Start of RECORDED INFORMATION

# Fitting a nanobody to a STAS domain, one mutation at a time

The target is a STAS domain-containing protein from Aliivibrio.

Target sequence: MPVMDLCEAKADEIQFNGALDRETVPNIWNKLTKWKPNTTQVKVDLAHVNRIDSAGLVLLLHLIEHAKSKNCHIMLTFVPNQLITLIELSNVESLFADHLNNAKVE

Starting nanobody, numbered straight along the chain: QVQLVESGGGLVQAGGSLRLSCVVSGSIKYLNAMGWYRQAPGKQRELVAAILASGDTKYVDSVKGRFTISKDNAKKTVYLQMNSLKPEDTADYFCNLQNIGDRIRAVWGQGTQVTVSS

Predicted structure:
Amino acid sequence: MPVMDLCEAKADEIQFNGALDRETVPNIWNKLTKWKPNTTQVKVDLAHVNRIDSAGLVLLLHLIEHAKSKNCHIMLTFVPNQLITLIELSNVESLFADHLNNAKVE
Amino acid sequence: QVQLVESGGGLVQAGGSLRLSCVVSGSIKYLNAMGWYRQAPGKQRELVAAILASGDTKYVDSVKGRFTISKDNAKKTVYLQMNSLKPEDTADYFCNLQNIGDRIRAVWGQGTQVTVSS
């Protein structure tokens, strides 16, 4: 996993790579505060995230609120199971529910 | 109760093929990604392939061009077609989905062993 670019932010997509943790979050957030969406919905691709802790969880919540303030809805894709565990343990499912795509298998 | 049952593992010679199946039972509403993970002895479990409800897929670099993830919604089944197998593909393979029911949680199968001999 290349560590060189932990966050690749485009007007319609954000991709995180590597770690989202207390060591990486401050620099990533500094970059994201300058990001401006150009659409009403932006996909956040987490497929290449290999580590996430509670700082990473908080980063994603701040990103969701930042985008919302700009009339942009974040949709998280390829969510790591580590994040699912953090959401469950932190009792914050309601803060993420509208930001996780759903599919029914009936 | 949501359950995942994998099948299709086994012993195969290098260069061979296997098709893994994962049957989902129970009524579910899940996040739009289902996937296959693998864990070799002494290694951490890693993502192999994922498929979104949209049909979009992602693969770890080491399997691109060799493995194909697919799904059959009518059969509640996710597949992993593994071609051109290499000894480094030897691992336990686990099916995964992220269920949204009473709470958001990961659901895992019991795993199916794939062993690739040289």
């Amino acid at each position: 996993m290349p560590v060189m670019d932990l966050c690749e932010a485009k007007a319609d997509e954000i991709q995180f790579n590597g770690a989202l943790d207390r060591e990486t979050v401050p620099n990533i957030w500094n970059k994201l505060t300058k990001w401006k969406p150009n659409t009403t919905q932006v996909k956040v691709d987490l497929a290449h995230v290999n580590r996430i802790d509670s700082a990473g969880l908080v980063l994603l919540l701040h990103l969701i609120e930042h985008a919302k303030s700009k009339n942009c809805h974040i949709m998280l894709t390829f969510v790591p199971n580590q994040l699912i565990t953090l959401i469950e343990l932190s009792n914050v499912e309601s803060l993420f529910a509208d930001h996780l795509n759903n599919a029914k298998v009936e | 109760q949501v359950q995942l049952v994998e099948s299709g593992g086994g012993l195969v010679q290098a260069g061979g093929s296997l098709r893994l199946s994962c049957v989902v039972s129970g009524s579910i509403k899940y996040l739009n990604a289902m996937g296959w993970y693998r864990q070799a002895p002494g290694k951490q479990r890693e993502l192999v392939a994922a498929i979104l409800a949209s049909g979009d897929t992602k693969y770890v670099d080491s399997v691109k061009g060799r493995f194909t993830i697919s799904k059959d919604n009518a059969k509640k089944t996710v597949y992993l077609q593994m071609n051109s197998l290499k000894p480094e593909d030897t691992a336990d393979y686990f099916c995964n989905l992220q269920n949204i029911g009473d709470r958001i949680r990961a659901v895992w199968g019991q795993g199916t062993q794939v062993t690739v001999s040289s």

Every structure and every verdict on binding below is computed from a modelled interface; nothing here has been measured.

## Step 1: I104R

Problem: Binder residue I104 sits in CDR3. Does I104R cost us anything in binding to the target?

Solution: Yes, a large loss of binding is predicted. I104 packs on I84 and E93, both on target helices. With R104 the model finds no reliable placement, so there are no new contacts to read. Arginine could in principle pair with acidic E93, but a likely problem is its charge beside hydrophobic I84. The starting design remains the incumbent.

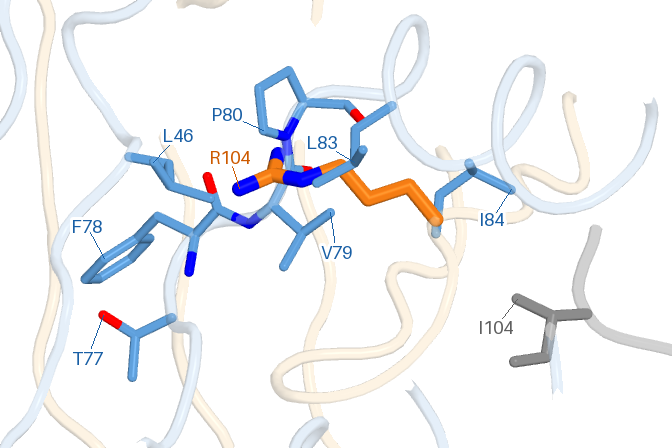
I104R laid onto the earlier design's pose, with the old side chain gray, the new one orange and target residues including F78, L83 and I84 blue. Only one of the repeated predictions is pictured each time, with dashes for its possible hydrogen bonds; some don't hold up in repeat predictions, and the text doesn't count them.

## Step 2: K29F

End of RECORDED INFORMATION

PROBLEM TO WORK ON
Your task is to quote exactly the lines from the one with "Solution: Yes, a" through the end of the material, both included, without reproducing any pictures.

ANSWER BOX
Solution: Yes, a large loss of binding is predicted. I104 packs on I84 and E93, both on target helices. With R104 the model finds no reliable placement, so there are no new contacts to read. Arginine could in principle pair with acidic E93, but a likely problem is its charge beside hydrophobic I84. The starting design remains the incumbent.

I104R laid onto the earlier design's pose, with the old side chain gray, the new one orange and target residues including F78, L83 and I84 blue. Only one of the repeated predictions is pictured each time, with dashes for its possible hydrogen bonds; some don't hold up in repeat predictions, and the text doesn't count them.

## Step 2: K29F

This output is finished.